WORK INSTRUCTIONS
Starting at the line below with "Under K51R, in" and stopping at the line with "K51R, with no", please print each line exactly, those two included, and skip every picture.

SUPPLIED INFORMATION

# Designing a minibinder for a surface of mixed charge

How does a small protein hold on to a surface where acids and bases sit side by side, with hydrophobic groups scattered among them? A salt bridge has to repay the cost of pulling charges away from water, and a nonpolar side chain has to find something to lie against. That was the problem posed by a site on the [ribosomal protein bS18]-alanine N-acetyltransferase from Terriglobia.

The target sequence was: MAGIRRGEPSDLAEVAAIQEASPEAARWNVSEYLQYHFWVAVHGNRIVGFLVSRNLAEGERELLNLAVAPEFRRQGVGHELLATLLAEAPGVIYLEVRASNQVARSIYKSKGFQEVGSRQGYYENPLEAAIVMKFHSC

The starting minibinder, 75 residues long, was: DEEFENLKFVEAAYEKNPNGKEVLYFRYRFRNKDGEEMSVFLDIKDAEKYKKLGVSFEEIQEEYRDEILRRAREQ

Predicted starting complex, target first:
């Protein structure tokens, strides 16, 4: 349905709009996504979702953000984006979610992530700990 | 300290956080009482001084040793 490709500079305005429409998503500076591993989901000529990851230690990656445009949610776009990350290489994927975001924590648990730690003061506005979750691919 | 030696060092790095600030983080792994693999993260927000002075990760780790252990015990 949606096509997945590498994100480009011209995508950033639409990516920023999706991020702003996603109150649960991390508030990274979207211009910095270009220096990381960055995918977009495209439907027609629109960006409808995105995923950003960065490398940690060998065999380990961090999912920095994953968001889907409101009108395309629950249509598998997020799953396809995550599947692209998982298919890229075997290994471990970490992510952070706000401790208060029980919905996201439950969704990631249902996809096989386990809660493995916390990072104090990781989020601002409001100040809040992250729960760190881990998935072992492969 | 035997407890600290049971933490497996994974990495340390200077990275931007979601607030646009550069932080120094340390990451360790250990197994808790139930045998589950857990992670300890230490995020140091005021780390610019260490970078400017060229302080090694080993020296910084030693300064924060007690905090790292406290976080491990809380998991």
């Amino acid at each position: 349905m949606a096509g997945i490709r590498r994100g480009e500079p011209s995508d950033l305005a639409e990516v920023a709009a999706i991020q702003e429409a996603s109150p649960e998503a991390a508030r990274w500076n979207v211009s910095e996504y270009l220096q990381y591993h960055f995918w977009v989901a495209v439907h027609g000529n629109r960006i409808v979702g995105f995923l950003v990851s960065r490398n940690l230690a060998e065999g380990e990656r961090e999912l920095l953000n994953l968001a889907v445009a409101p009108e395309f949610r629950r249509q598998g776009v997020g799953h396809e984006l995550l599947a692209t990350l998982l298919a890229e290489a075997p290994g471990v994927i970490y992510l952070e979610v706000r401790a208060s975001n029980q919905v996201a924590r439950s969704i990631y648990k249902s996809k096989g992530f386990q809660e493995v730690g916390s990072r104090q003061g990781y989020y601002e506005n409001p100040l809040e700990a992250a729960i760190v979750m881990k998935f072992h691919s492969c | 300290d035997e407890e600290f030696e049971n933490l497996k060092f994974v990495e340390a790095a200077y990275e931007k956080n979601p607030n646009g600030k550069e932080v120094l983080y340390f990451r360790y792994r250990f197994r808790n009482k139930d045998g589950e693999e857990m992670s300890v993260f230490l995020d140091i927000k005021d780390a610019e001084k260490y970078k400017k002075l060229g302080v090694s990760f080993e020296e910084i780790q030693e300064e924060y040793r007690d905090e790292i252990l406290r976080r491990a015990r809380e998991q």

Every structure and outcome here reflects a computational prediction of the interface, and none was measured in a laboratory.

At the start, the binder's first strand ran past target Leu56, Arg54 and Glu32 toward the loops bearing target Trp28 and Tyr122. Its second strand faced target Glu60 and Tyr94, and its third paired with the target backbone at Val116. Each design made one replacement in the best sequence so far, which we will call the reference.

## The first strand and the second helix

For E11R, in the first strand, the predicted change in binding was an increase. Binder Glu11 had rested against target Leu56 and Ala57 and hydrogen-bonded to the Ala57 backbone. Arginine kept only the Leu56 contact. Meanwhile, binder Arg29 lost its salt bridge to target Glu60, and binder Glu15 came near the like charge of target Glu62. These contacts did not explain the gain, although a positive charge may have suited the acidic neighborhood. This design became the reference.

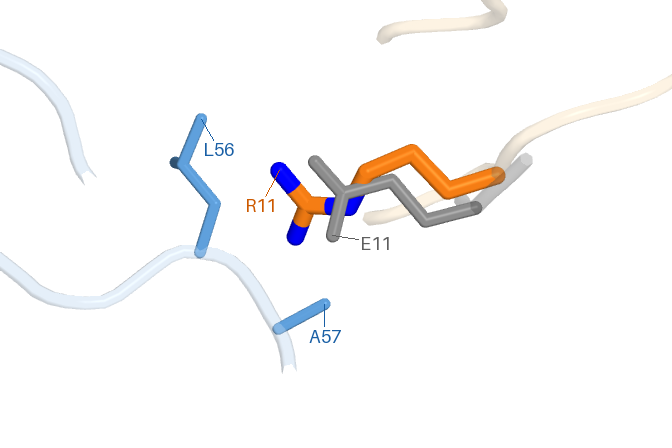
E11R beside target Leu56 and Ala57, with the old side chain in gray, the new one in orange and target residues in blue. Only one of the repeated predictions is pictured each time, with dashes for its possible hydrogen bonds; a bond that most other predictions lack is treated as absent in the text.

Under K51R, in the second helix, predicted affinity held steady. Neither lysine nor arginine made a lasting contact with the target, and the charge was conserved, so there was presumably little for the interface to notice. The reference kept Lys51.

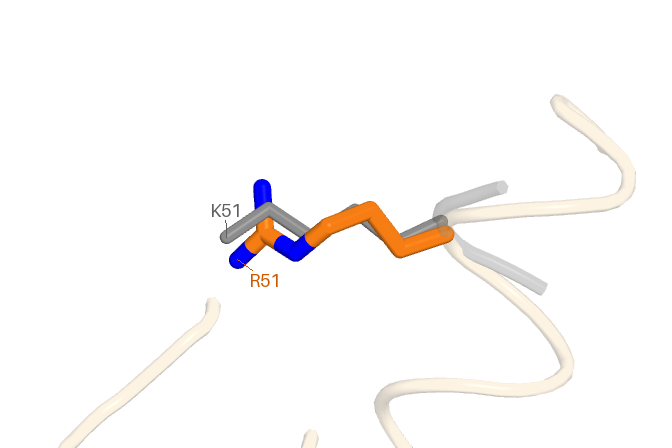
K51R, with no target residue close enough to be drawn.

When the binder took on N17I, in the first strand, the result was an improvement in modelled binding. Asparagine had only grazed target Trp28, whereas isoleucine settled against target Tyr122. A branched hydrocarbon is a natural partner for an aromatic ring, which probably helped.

RESPONSE AREA
Under K51R, in the second helix, predicted affinity held steady. Neither lysine nor arginine made a lasting contact with the target, and the charge was conserved, so there was presumably little for the interface to notice. The reference kept Lys51.

K51R, with no target residue close enough to be drawn.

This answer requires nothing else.